Brigadier Lethbridge-Stewart (Retired) arrives in the newly-formed American state of Malebolgia, where the locals have requested his advice following his participation in the secession of Scotland from the United Kingdom. But the Brigadier is a little suspicious of events in Malebolgia, and he’s not alone – he has actually been assigned to look into rumors of misuse of a mind scanning/recording/reprogramming device at a local mental hospital. Those rumors turn out to be true when the Brigadier encounters a long-haired man in unusual clothes who claims to have arrived out of nowhere only the night before, and also claims to know the Brigadier. But Lethbridge-Stewart takes the man back to the mental hospital, and doesn’t get to hear the man’s claims that he’s a Time Lord from the planet Gallifrey – and another patient at the mental hospital is making precisely the same claims. But whoever the Doctor may be, he’s in no position to stop a confluence of demonic influences from overrunning the 51st state – leaving Lethbridge-Stewart and an equally amnesiac Charley to do battle with darkness by themselves.

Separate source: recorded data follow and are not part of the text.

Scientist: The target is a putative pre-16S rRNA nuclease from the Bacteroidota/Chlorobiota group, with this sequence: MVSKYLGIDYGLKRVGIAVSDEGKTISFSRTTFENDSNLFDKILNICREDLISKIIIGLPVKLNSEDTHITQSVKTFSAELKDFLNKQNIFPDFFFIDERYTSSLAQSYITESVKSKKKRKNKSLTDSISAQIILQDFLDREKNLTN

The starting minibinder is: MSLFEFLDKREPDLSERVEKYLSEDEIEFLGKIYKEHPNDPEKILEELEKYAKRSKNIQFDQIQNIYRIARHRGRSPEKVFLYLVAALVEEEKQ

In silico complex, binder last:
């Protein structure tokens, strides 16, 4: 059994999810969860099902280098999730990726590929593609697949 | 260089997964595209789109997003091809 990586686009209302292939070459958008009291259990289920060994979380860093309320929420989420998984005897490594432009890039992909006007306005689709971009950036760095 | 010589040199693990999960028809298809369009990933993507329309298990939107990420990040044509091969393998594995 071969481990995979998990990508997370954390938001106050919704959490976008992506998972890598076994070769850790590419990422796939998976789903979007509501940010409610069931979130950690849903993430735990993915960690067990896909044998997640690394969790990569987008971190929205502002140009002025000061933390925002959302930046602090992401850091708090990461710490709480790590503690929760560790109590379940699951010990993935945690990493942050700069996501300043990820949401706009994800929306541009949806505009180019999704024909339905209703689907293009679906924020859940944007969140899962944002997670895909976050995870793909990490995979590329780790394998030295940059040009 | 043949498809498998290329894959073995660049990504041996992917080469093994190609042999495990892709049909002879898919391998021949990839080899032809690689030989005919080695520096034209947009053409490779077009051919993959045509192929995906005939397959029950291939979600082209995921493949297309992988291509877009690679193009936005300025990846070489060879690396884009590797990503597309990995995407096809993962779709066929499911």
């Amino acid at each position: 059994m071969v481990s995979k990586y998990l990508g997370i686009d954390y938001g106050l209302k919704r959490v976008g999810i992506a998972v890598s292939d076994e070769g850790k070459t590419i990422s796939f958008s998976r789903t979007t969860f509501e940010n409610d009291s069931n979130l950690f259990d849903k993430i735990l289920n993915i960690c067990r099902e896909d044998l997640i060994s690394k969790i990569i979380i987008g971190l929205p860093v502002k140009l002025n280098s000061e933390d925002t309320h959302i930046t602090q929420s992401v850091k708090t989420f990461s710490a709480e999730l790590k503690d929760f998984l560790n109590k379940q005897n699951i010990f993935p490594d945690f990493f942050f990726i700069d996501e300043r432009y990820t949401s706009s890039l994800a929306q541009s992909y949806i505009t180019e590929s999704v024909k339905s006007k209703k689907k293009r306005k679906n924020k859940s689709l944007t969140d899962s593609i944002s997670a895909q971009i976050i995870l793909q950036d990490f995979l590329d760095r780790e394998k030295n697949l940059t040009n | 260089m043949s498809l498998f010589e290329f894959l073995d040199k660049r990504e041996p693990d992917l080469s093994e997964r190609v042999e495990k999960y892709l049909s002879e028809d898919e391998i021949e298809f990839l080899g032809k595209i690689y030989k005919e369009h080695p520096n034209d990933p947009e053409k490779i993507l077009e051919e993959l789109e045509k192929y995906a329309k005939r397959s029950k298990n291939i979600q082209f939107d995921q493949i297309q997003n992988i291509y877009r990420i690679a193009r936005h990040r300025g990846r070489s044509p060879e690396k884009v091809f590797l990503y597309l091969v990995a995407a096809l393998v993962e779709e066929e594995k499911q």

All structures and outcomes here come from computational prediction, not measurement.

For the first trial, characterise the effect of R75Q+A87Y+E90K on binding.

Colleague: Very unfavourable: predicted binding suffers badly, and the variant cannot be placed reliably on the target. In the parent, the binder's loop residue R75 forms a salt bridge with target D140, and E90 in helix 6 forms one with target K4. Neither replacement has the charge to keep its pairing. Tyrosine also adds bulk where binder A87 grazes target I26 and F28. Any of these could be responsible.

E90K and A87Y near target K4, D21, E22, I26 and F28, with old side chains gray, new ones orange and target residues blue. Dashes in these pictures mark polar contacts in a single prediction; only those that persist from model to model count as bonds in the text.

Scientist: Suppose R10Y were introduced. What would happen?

written by Alan W. Lear with Gary Russell
directed by Nicholas Briggs
music by William AllenCast: Paul McGann (The Doctor), India Fisher (Charley), Nicholas Courtney (Brigadier Lethbridge-Stewart), Robert Jezek (Brigham Elisha Dashwood), Morgan Deare (Senator Waldo Pickering), Helen Goldwyn (Becky Lee), Maureen Oakeley (Doctor Dale Pargeter), Nicholas Briggs (Gideon Crane)

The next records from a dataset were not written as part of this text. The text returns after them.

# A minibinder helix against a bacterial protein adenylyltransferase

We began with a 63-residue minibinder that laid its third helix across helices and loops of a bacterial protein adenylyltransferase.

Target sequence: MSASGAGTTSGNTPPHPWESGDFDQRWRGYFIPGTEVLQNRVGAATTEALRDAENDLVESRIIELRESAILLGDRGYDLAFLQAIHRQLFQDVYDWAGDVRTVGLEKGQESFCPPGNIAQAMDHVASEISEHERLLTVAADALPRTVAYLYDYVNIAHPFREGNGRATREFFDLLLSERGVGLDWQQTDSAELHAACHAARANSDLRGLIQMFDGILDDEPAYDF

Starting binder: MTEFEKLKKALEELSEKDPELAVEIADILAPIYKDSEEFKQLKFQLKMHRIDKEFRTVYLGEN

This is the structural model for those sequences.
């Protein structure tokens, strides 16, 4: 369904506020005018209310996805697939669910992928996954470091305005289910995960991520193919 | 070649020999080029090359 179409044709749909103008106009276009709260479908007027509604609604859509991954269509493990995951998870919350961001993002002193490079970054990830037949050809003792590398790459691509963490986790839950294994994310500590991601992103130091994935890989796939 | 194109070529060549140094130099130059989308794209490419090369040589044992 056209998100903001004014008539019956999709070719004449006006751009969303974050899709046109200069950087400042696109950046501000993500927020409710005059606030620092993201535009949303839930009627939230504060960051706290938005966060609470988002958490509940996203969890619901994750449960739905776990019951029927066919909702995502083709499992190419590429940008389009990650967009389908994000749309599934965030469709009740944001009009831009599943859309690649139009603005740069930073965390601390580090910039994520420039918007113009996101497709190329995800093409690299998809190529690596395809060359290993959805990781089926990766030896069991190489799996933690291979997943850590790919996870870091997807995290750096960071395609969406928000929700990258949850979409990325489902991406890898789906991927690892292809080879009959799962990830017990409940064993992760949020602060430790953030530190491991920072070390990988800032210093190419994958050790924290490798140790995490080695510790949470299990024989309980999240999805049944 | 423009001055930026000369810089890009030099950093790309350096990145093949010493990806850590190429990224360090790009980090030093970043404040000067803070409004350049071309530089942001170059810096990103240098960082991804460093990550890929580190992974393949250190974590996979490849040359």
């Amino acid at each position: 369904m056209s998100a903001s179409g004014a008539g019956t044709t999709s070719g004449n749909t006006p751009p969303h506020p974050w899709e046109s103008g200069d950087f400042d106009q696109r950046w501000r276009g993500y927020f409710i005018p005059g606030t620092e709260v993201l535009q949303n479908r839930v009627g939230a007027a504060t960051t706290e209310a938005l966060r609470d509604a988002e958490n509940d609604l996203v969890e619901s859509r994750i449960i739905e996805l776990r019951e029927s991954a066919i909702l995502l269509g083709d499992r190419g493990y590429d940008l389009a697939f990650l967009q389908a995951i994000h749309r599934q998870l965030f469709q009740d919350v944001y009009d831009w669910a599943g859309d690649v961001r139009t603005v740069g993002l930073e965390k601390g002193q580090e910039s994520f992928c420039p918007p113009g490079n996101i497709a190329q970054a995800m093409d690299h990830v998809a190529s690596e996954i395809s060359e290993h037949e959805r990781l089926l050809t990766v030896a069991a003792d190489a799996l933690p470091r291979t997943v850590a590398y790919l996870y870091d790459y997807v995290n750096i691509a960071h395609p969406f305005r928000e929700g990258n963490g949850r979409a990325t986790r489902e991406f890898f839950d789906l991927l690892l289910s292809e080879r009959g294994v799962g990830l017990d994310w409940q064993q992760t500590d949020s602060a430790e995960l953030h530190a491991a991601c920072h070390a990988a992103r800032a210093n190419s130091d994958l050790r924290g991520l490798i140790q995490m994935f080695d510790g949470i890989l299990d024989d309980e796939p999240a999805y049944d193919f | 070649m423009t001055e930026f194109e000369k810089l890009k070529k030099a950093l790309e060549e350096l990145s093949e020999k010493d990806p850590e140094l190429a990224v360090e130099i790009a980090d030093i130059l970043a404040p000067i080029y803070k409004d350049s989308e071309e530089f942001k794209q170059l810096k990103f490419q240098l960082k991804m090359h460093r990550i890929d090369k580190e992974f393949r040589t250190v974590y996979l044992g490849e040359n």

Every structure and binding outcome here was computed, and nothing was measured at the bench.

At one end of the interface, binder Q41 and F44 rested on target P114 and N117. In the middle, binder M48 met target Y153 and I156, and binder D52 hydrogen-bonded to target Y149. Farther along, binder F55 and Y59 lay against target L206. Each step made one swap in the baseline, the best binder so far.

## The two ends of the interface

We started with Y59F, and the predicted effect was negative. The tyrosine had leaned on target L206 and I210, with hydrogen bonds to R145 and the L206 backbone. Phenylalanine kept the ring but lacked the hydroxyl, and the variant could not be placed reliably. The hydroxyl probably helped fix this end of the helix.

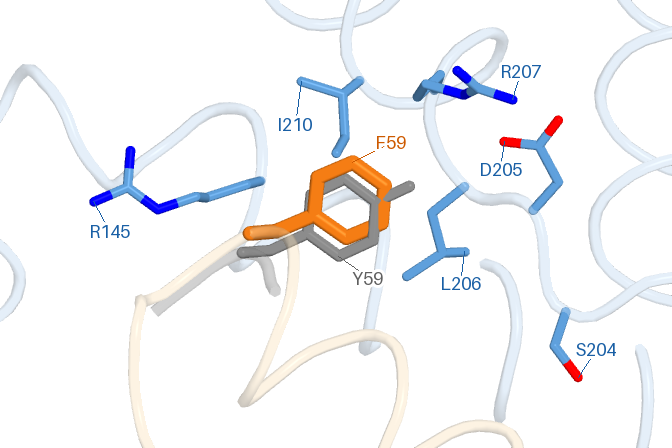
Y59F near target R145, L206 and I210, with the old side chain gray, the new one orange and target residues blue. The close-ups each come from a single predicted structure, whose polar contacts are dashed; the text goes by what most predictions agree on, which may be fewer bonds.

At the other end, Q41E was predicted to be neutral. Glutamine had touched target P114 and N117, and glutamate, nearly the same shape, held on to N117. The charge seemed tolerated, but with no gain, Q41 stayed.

Timeline: after Stones Of Venice and before Invaders From Mars
Review: An interesting finale to a quartet of eighth Doctor adventures, Minuet In Hell is a little uneven in places. Unless it’s really warranted – say, like a regeneration story – I’m not really in favor of stories where the Doctor has lost his marbles and becomes a rambling wreck for 75% of the story. The Brigadier makes the absence of the more familiar lead tolerable, but too many things are sprung on us in part four – suddenly, the Brigadier’s instructions have been coming from someone in Britain who seems to have been possessed by demons, the Doctor regains his personality and memories, and various characters’ arcs wrap up rather neatly. A little too tidy, really. And a bit disappointing – the Doctor and the Brigadier ultimately spend very little time in each other’s company fighting the good fight, and that is, after all, what we were all hoping for. (more…)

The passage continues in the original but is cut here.